**About this exercise:** Quote exactly and only this range of lines in the data below: the line that holds "## 1. K22L, E51K, V55L" to the line that holds "## 2. I8M, L47K, S62A", both included.

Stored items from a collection
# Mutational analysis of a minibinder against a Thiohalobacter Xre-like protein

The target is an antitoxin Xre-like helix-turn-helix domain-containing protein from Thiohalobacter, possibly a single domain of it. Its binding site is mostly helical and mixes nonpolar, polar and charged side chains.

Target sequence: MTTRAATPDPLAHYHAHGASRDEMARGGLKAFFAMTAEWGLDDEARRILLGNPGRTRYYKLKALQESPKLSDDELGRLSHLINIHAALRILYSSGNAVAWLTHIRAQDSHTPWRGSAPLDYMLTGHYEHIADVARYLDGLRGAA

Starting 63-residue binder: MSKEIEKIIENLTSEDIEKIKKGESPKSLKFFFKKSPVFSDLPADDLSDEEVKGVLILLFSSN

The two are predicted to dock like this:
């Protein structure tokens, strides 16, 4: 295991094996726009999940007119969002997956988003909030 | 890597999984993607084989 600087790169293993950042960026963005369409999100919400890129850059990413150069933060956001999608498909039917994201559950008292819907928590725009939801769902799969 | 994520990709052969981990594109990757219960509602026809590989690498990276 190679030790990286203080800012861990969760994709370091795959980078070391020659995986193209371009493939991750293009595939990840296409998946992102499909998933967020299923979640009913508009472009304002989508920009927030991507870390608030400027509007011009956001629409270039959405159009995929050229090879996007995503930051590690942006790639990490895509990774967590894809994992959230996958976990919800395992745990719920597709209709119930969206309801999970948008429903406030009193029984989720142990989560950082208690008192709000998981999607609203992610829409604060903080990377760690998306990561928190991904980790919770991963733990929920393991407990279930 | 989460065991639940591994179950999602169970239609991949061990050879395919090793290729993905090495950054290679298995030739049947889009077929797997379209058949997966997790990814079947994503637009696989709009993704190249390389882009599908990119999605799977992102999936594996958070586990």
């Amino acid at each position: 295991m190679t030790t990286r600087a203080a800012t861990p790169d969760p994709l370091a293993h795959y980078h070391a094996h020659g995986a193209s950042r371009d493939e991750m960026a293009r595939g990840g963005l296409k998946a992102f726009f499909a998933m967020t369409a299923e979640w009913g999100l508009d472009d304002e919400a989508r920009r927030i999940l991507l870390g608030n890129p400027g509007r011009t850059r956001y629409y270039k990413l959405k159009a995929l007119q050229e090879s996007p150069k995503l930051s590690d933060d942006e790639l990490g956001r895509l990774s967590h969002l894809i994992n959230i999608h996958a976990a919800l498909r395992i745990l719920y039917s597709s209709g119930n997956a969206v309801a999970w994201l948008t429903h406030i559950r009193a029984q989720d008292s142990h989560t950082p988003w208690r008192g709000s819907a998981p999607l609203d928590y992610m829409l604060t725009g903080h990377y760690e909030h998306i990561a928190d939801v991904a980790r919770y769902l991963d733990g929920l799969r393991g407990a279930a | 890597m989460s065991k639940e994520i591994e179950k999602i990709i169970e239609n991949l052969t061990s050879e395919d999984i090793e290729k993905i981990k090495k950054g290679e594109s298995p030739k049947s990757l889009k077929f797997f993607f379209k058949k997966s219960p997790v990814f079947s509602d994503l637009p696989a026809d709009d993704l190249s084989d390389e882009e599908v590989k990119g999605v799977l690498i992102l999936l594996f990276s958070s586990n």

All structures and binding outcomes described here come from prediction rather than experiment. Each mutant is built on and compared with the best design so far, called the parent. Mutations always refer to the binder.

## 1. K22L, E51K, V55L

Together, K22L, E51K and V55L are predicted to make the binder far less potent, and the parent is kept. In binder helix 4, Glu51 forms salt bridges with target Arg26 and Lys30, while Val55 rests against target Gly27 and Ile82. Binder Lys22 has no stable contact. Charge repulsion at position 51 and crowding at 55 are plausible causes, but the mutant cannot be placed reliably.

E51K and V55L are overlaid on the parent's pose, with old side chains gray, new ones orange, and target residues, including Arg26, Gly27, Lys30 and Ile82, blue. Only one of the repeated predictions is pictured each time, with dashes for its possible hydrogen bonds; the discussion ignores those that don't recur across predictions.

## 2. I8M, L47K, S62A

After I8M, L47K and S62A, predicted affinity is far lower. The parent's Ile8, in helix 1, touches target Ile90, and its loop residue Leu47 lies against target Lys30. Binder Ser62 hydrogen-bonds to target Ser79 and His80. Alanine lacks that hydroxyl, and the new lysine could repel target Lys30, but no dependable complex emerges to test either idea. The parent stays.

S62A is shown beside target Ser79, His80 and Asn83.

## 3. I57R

**Written answer:**
## 1. K22L, E51K, V55L

Together, K22L, E51K and V55L are predicted to make the binder far less potent, and the parent is kept. In binder helix 4, Glu51 forms salt bridges with target Arg26 and Lys30, while Val55 rests against target Gly27 and Ile82. Binder Lys22 has no stable contact. Charge repulsion at position 51 and crowding at 55 are plausible causes, but the mutant cannot be placed reliably.

E51K and V55L are overlaid on the parent's pose, with old side chains gray, new ones orange, and target residues, including Arg26, Gly27, Lys30 and Ile82, blue. Only one of the repeated predictions is pictured each time, with dashes for its possible hydrogen bonds; the discussion ignores those that don't recur across predictions.

## 2. I8M, L47K, S62A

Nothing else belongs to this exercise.